「本人関与後退」を懸念、AI時代の消費者保護強化求める。個人情報保護法改正成立、全国消団連が声明

 改正個人情報保護法が7月10日の参議院本会議で可決・成立したことを受け、一般社団法人全国消費者団体連絡会(全国消団連)は7月13日、デジタル大臣や消費者担当大臣、個人情報保護委員会などに対し、声明を提出し、消費者保護のさらなる強化を求めた。

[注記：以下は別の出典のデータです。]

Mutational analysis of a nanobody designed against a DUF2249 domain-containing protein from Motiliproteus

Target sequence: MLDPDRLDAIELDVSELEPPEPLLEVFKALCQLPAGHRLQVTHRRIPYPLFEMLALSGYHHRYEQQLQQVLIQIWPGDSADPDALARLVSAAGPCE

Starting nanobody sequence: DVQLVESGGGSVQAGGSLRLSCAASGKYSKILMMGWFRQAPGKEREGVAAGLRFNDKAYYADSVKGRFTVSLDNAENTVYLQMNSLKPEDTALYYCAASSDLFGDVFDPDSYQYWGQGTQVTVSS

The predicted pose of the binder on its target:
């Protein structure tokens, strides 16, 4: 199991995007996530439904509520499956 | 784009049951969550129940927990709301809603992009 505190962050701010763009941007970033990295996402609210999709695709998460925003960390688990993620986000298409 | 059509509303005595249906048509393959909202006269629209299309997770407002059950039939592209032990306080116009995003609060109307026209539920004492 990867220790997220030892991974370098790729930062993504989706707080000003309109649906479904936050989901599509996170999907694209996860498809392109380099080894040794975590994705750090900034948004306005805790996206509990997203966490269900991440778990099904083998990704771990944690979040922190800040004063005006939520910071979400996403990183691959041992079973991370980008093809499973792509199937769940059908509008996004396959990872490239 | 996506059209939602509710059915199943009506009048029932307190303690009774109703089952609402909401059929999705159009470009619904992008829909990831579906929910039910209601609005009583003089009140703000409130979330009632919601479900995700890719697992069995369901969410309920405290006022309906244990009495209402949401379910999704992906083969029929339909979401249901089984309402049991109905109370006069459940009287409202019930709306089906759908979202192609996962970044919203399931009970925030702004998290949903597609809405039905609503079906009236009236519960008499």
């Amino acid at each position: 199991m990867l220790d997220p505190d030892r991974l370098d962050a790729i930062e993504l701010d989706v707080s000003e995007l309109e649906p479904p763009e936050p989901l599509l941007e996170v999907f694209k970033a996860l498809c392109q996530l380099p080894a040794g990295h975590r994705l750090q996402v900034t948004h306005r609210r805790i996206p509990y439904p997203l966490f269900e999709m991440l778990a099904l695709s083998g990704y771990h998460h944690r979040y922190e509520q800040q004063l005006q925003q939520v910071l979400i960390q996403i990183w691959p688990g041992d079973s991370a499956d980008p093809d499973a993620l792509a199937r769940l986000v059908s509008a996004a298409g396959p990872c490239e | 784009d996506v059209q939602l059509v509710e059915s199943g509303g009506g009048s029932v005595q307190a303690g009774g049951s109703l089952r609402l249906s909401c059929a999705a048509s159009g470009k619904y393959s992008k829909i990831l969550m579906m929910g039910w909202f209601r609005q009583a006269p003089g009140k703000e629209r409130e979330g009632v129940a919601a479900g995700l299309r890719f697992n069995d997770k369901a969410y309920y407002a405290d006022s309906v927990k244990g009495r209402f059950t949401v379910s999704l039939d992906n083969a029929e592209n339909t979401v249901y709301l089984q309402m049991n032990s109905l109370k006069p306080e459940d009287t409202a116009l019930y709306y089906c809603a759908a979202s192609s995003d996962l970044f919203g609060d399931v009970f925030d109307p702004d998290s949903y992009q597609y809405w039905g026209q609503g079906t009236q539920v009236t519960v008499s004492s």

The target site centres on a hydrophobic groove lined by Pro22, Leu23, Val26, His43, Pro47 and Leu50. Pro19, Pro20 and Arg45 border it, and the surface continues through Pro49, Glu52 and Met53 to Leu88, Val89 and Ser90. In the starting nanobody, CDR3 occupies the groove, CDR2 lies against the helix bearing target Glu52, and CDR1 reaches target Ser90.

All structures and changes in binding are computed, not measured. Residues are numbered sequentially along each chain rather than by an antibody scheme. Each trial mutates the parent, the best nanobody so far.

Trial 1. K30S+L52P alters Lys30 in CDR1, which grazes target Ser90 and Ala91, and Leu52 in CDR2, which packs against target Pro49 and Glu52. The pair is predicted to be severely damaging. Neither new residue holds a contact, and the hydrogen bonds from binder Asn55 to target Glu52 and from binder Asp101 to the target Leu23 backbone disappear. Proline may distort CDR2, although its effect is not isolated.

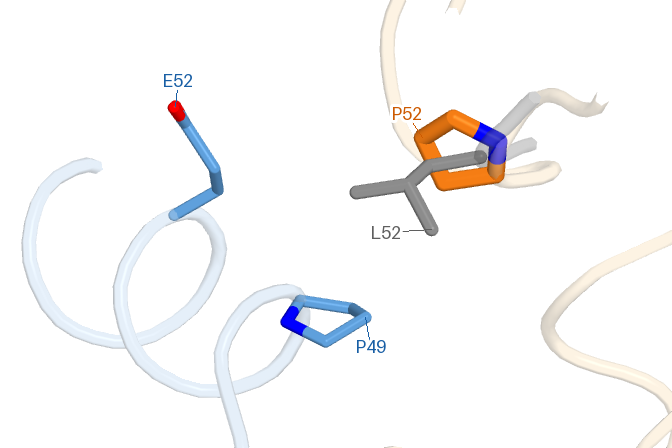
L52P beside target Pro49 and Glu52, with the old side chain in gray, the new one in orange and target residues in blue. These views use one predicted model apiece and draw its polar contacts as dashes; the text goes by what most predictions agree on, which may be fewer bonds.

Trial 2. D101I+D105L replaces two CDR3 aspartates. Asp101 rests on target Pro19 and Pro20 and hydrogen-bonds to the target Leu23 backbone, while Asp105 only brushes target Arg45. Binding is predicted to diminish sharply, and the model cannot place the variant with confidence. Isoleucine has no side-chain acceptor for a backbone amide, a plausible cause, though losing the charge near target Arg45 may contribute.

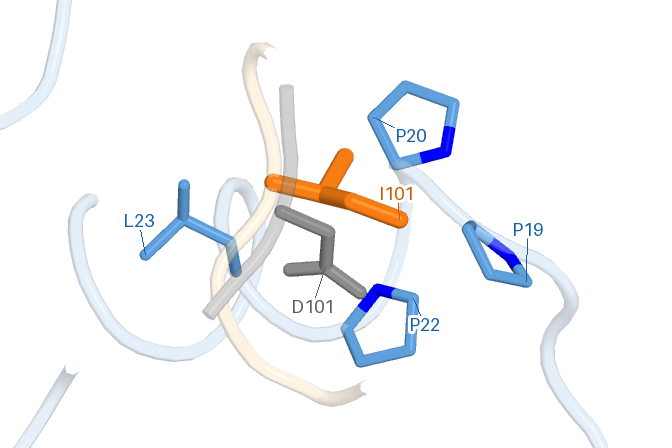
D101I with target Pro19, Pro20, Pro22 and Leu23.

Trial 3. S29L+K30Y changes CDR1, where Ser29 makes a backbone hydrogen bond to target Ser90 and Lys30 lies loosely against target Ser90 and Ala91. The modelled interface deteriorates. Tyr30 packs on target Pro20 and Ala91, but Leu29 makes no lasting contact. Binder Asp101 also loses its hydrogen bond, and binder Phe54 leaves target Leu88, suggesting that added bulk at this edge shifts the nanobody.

 今回成立した改正法は、デジタル化や人工知能(AI)の急速な発展を踏まえ、個人情報の利活用を促進するとともに、制度の見直しなどを図る内容。国会審議では、AIの発展に伴う個人情報保護のあり方やデータ利活用とのバランスについて議論が行われ、衆参両院で付帯決議も採択された。
 一方、全国消団連は声明の中で、「データ利活用の拡大に伴い、個人の権利利益を侵害するリスクは高まっている」と指摘。今回の改正には、AI開発や統計利用などを理由として本人の同意を不要とする例外規定の拡大や、要配慮個人情報の取り扱いの緩和、情報漏えい時の本人通知義務の緩和などが盛り込まれたことから、「本人が自らの情報利用を把握し、関与する機会が後退する恐れがある」と懸念を示した。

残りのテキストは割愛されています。